Two characters stand apart, visually, from the rest: Queen Margaret, the widow of the dead King Henry, and Catesby (Marty Rea), Richard’s councilor and, in this production, his trusted executioner (Catesby, here, absorbs various other roles from Shakespeare’s text). Dressed in pale rags, her feet and legs bare and her white hair disheveled, Margaret haunts the court like a kind of disintegrating ghost. Early in the play, she crouches in the dirt, before rising to curse the Queen for possessing what she has lost: a royal seat, and living children. She curses the lords Rivers and Hastings for standing by as her son was “stabbed with bloody daggers.” She warns Buckingham (Rory Nolan) that Richard will “split thy very heart with sorrow.” As the action unfolds, her curses come true—and, here, Catesby brings them into being. Like Margaret, he is dressed differently from the rest. A plain white shirt, black bowler hat, and black waistcoat mark him as non-aristocratic; he is Richard’s lackey, part-bureaucrat, part-laborer.

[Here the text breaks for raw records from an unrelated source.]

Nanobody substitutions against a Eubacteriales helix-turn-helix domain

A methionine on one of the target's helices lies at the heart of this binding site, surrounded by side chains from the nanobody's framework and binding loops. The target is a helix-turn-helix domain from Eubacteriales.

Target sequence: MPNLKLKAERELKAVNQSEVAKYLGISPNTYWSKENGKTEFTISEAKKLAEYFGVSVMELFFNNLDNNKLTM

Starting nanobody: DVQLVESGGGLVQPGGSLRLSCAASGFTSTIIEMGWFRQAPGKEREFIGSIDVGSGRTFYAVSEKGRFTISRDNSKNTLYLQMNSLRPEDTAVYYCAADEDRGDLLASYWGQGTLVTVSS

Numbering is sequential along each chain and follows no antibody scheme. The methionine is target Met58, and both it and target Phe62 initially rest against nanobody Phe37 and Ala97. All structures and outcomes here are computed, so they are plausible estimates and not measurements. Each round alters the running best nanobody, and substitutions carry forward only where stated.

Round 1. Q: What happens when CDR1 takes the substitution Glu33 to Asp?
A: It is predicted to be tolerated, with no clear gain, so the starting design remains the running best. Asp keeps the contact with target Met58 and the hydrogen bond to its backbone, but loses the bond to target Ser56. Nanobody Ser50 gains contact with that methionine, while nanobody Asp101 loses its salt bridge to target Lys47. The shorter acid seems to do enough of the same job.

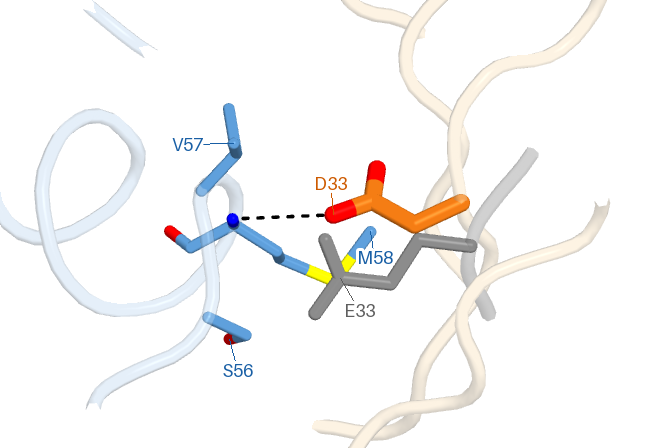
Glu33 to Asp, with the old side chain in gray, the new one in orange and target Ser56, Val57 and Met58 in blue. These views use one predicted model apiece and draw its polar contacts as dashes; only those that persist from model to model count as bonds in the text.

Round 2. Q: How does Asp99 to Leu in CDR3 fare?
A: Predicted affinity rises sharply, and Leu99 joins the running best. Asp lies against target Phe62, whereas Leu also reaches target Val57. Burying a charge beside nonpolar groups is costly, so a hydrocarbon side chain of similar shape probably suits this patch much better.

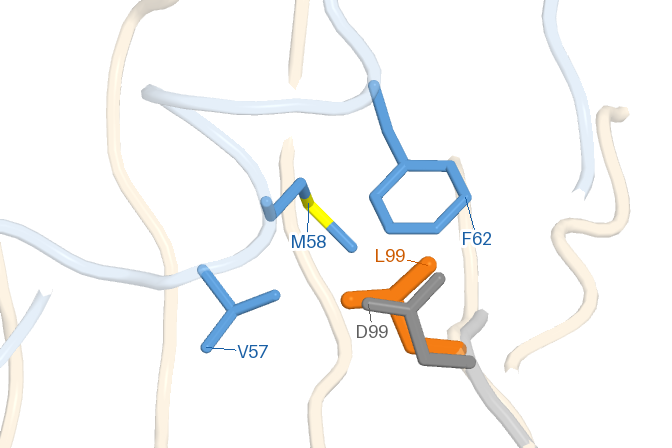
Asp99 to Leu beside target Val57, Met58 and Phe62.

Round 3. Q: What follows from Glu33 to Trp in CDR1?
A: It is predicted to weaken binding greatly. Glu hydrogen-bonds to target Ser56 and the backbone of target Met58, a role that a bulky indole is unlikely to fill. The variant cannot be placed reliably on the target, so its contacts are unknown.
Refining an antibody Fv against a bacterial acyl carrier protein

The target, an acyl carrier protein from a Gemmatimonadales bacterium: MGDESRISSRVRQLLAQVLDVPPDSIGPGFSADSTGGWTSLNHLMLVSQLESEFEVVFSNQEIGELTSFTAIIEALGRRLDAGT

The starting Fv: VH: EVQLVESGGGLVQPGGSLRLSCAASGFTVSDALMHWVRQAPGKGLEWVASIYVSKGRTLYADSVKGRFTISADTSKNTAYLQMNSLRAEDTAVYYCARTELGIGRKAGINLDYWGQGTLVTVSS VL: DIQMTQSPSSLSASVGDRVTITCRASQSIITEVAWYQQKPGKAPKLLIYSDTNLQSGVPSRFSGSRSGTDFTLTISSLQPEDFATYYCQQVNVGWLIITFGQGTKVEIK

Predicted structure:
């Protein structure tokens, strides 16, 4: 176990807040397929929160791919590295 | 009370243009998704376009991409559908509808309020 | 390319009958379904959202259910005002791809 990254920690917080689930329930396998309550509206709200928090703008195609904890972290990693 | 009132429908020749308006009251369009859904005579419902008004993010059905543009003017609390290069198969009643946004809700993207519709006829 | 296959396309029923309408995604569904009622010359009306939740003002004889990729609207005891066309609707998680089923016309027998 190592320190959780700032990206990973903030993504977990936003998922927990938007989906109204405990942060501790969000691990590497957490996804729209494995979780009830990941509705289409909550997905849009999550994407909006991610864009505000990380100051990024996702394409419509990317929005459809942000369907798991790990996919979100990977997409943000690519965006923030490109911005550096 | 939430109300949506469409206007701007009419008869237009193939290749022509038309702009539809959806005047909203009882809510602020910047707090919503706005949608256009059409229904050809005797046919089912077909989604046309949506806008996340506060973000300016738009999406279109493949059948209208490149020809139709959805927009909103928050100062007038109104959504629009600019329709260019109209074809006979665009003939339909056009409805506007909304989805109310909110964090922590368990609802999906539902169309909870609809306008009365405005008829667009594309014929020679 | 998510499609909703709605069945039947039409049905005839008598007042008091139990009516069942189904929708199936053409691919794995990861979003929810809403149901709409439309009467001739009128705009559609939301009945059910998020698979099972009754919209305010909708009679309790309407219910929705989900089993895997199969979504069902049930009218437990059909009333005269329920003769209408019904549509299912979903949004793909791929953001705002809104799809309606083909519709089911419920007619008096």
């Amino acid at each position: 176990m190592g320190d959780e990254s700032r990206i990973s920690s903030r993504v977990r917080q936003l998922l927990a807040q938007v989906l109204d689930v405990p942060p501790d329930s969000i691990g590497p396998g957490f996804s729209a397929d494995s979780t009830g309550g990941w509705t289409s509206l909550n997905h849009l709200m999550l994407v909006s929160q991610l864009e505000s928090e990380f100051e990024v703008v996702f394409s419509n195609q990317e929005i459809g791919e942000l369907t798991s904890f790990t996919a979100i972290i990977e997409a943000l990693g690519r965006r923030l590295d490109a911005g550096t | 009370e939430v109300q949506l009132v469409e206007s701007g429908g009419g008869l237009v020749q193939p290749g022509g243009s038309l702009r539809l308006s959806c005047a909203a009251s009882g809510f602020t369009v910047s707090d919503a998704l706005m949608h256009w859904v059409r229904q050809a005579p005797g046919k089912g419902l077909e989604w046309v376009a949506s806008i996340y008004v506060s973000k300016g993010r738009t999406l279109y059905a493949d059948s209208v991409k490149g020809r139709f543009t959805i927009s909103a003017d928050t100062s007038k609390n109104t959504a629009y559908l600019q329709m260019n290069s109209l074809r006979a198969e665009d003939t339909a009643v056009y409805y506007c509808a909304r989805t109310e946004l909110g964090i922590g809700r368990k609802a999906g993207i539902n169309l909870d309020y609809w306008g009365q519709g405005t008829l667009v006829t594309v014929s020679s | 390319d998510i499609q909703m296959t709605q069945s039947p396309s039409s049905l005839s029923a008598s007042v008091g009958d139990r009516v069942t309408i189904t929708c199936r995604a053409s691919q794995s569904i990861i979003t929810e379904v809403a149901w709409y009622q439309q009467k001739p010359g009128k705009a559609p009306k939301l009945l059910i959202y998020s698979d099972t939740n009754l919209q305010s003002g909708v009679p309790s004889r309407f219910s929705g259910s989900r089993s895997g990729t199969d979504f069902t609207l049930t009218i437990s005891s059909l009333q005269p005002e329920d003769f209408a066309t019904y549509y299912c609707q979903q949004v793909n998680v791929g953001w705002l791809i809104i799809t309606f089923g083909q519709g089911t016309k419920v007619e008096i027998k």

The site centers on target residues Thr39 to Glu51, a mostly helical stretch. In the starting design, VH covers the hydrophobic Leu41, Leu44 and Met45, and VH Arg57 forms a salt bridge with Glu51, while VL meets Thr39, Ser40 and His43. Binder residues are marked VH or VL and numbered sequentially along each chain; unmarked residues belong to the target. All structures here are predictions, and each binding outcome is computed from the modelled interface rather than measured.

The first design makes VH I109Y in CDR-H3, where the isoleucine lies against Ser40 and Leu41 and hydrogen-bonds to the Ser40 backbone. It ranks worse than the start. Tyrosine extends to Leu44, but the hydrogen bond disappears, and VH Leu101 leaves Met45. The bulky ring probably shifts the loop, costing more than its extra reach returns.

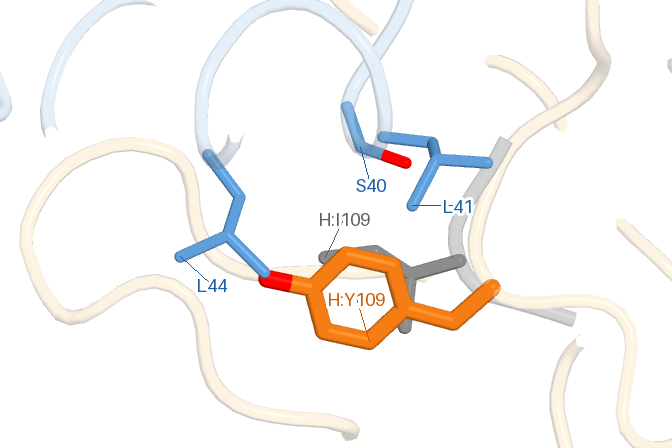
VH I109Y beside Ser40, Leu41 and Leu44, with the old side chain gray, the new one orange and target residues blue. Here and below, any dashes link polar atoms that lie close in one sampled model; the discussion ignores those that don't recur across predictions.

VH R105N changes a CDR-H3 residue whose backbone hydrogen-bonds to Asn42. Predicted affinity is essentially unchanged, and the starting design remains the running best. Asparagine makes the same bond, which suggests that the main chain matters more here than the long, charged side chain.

And, like Margaret, he belongs, in a way, to the dirt: whereas she stands in it, the bottoms of her feet dark with grime, he sends people into it, killing off first Rivers, then Hastings, then Buckingham in a series of chillingly methodical execution scenes that punctuate Richard’s ascent to the throne. In each scene, the victim sits on a chair, facing forward, just upstage of the central rectangular hole. Each victim in turn recalls Margaret’s curse, as Catesby unspools an enormously long power cord, attached to what looks like a bolt pistol. His voice neutral and his face a blank, he holds the pistol to the victim’s temple and pulls the trigger with an enormous bang. The body drops from the chair into the hole, and Catesby puts his tools away. Royal politics glitters and shines; it is full of misdirection, bluster, theatricality, surprise. But the dirty work underneath it is shockingly straightforward, and starkly matter-of-fact.